两三天的工夫,我脑子里全是这些程序内容,校长又把县教育局教研室的两位五旬老人请来作最后的定夺。隆冬时节的办公室,学生放学后炉子也就“下班”了。两位老人看完教案后先让我对着他们试讲一遍,一位做记录,一位看时间,完毕每人又提了N个意见。于是我再按老专家的意见修改,并仔细推敲每一个细节:怎么出现生字,象形字与形声字该说到什么分寸,哪个时候组词造句,学生可能怎样呼应,等等。
“不行,小李,咱们还得来一次!”听到这严肃且不容置疑的话语,肚子饿脚板冻的我满脸不高兴地嘟囔了一句,“不就是学几个生字吗,吃点饭再说吧!”一位刘姓长者笑嘻嘻地顶了我一句,“我们吃饭了吗?”

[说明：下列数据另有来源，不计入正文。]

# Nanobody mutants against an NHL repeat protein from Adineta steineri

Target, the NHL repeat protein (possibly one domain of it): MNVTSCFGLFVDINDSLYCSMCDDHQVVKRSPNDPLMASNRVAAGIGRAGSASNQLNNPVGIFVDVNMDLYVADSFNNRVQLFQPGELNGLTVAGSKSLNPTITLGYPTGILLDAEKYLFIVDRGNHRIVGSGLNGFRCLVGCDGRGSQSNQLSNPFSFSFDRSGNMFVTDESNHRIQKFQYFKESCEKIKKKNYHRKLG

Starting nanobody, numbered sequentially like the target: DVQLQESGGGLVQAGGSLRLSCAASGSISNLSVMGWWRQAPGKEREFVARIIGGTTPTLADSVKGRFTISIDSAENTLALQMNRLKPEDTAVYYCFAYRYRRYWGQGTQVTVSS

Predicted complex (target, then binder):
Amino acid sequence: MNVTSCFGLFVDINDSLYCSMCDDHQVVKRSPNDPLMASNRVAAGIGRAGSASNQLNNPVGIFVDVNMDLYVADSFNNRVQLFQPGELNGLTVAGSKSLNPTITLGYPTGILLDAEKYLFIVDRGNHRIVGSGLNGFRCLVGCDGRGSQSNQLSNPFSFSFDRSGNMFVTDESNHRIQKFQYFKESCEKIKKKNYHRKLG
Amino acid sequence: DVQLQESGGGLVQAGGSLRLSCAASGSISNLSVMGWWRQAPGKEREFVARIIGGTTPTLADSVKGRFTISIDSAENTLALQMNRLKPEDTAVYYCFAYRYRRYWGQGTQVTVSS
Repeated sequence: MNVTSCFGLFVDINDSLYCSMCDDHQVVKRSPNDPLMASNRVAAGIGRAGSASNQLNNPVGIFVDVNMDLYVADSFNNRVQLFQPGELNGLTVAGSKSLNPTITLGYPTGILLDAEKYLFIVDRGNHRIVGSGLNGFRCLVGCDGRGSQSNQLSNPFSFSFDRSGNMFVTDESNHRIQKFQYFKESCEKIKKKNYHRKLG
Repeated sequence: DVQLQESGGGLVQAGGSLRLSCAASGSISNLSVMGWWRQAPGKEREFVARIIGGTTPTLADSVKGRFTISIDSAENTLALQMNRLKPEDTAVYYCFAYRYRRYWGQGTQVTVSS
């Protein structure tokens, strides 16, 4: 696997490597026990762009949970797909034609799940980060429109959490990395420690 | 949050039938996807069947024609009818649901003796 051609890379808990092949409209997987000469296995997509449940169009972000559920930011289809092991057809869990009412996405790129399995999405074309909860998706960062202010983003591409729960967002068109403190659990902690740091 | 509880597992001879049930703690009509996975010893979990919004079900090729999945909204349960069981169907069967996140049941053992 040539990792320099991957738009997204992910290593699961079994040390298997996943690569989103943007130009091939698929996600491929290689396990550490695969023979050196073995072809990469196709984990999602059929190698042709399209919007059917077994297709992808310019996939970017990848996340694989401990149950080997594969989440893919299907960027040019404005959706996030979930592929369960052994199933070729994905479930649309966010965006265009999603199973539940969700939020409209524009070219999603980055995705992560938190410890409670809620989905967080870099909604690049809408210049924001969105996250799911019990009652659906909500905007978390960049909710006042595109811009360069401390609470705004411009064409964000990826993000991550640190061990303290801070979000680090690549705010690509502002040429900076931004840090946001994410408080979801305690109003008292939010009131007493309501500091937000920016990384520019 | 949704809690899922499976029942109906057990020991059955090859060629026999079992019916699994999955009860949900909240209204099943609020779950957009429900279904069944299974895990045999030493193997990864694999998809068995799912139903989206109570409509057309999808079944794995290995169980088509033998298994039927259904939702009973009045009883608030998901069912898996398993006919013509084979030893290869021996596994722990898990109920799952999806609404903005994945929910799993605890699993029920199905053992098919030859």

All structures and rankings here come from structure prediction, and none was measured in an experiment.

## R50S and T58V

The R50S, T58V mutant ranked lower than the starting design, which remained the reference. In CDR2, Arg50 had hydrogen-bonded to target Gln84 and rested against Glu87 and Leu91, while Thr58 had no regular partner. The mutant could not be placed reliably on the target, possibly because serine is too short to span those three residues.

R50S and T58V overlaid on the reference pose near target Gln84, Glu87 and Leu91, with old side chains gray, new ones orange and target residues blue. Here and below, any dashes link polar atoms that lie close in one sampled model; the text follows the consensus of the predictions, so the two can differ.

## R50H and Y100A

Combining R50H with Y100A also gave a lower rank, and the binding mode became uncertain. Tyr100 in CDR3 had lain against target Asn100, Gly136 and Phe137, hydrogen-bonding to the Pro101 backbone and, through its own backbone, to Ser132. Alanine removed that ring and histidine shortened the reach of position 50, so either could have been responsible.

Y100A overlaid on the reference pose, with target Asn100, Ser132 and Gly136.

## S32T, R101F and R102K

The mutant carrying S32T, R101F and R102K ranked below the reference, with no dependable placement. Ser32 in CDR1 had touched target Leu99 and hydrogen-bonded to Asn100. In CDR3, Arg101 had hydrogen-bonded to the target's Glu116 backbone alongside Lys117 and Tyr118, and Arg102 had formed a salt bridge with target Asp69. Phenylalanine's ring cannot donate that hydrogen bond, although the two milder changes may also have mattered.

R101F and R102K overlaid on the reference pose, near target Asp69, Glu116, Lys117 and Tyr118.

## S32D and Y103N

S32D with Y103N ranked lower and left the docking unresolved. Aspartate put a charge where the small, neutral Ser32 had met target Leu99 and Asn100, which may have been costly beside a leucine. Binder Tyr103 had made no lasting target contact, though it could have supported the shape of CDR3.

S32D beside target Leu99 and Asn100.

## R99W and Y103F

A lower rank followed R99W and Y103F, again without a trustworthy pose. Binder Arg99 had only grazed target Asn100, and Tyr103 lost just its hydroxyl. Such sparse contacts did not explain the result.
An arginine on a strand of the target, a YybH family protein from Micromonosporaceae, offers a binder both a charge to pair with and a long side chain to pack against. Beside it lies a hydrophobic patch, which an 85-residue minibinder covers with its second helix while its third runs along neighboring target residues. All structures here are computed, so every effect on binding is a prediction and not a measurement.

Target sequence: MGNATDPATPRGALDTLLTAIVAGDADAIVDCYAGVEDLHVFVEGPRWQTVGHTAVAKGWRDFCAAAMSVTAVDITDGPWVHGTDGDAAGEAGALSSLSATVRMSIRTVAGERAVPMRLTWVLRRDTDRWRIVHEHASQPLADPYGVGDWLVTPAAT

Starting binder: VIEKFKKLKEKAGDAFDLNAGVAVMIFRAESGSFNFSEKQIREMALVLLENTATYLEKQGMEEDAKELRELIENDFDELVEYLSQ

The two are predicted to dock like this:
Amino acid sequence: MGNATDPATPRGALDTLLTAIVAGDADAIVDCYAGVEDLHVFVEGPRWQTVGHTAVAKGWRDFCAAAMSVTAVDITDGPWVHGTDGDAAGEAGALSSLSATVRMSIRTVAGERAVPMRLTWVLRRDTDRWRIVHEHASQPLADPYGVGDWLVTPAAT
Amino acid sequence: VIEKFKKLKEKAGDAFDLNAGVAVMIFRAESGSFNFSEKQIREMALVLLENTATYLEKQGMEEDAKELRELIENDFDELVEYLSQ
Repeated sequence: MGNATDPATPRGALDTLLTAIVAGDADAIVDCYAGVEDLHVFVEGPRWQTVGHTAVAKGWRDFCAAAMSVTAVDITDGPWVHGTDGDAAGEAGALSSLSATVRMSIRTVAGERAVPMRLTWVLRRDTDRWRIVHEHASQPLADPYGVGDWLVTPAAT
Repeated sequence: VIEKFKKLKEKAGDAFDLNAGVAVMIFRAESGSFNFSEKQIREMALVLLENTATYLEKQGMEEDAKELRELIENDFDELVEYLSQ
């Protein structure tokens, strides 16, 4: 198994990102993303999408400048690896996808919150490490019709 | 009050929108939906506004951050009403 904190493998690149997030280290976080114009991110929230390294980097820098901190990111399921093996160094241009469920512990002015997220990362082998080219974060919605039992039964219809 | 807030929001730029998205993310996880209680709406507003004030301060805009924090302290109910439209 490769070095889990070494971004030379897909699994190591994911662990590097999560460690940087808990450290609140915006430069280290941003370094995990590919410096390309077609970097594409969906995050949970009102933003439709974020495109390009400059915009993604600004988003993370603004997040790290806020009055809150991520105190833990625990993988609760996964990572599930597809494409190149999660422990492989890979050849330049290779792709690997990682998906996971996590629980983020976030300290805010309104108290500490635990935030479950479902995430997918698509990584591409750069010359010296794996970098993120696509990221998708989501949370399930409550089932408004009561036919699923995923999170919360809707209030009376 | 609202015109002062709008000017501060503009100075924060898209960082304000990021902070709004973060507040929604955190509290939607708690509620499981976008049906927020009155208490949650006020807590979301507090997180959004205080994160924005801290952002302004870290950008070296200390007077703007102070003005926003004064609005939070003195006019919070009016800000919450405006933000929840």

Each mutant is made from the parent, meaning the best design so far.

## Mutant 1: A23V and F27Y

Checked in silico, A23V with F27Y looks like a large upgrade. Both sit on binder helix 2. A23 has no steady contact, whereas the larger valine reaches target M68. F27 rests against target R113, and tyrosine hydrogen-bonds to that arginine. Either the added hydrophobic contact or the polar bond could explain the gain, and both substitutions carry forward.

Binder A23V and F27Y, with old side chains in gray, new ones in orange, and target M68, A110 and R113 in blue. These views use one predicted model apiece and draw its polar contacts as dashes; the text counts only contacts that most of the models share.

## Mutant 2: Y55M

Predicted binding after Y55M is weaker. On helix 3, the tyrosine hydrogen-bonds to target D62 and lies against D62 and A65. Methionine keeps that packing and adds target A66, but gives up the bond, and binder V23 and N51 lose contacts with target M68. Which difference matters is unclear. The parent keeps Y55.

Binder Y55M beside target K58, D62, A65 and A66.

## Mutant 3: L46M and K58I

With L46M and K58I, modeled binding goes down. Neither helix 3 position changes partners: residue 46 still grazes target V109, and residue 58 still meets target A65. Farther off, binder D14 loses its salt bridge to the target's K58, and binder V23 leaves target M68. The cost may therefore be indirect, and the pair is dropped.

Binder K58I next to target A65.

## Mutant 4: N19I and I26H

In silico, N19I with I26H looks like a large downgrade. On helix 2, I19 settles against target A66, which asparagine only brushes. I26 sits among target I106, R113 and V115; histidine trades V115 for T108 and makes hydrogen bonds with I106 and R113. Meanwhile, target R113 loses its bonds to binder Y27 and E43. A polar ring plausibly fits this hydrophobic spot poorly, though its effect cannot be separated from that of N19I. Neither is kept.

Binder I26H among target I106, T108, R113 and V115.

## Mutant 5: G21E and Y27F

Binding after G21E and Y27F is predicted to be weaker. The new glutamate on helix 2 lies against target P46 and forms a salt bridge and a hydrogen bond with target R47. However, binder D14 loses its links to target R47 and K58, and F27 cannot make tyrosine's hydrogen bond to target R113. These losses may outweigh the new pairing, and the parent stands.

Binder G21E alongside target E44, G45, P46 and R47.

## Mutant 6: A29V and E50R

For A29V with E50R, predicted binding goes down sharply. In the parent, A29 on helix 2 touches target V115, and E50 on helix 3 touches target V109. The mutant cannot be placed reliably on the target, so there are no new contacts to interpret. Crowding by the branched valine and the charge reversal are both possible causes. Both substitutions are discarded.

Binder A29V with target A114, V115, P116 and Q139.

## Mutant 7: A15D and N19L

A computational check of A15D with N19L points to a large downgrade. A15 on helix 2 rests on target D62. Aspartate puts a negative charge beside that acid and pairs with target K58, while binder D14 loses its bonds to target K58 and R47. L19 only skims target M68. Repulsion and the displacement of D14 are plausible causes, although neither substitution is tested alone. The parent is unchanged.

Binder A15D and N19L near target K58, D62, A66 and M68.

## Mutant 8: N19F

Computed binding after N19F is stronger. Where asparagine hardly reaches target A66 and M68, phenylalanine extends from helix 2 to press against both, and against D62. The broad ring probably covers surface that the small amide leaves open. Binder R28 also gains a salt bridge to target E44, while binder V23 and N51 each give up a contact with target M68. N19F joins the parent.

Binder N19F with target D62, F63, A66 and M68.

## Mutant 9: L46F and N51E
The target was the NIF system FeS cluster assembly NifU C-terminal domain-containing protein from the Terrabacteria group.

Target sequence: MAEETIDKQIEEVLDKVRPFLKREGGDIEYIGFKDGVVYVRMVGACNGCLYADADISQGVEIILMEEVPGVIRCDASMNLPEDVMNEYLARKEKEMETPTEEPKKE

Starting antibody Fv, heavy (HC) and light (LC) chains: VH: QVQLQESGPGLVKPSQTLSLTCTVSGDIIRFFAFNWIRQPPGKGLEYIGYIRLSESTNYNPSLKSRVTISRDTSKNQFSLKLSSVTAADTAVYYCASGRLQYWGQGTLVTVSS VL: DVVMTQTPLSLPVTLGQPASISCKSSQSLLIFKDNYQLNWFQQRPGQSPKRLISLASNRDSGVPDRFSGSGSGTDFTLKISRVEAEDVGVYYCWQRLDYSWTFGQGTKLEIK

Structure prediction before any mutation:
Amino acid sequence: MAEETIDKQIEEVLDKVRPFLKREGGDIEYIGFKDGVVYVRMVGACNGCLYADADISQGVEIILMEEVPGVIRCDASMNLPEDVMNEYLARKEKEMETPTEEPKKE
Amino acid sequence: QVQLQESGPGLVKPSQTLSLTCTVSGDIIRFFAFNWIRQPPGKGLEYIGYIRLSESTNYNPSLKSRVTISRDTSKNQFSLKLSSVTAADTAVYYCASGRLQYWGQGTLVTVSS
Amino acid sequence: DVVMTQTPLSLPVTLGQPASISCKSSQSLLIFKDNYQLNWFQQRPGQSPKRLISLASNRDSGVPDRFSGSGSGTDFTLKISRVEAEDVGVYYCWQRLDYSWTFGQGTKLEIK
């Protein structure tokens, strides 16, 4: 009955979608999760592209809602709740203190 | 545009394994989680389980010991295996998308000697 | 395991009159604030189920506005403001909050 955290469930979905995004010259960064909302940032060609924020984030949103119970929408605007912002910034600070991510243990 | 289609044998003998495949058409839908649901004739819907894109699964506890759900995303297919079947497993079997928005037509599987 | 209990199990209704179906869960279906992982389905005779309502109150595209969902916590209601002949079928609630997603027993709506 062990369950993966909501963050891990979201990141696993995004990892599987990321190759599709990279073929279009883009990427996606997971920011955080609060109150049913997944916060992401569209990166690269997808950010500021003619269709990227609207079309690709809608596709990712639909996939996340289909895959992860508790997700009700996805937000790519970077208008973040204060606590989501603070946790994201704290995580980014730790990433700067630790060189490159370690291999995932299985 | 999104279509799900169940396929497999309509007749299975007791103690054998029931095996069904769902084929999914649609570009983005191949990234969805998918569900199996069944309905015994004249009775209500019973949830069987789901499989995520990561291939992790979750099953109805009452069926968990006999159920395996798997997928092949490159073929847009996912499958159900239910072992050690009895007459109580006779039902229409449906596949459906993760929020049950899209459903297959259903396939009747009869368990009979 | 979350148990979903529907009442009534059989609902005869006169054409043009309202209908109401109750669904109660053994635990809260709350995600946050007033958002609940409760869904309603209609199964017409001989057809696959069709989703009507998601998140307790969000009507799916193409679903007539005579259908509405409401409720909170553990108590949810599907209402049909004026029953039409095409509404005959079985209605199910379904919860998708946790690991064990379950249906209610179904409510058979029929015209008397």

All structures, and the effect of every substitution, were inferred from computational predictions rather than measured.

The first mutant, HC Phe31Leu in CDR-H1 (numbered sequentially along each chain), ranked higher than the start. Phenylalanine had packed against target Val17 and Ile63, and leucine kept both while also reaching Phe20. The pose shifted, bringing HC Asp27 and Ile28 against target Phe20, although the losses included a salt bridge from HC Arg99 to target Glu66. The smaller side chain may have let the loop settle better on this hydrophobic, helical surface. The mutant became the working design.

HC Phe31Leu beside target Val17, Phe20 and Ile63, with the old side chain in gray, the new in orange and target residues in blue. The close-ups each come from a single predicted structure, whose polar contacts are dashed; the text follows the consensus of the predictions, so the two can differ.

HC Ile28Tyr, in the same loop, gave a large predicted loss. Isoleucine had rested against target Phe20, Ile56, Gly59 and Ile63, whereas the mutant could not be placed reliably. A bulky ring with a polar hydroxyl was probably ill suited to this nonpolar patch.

哎,没办法,该咋呢,再来吧。又一遍“课”下来,已是九点多了。——隆冬的九点是什么时候,读者都明白。这时两位教研员才面露喜色地说:“暂时就这样吧!”
讲课那天,一进教室,面对黑压压一群听课者的确有点紧张,但程序娴熟、胸有成竹的我顺利地按“教案”完成了教学任务。一节获得赞誉之声的公开课,让我内心感到:成功来自精心的自我准备、同事的合作,还有行家的帮助、指点……
时代在进步,备课这点营生也在不知不觉中发生着变化。上世纪末,市场上有了多种版本的“教案”,为了方便我也买过几本,课前粗略地看一看,课上照本宣科,结果大相径庭:看是很好的方法,一拿到课堂上就不灵验了,不是这个环节不紧凑就是那个过程脱离学生的认知水平……于是我还是回到现实中,静下心来仔细研读课本,结合班上学生的实际,写出恰到好处的教案,课堂上用起来得心应手。
如今我也早不登讲台了。年轻教师们的“命真好”, 碰上网络时代,常见不少老师备课时上网查一查,哪一章哪一节哪一课,山南的、海北的,五花八门,应有尽有,然后一连打印机,“自己”的教案就“写”好了——下载现成货,省时省劲。
一位种地把式告诉我亩产比别人多的真谛——头年秋天就翻一遍地,春耕时施足底肥,然后选籽下种,及时查苗、间作、锄草、浇水、灭虫、收割、拉运、碾打、晾晒、收储,一个程序挨着一个程序的忙碌,一点儿也不能马虎偷懒。
完了,这位老农又极认真地补上一句:“要是人哄地一季,地就哄人一年!”
我不禁联想到备课讲课,教书育人,不也是这个“理儿”吗?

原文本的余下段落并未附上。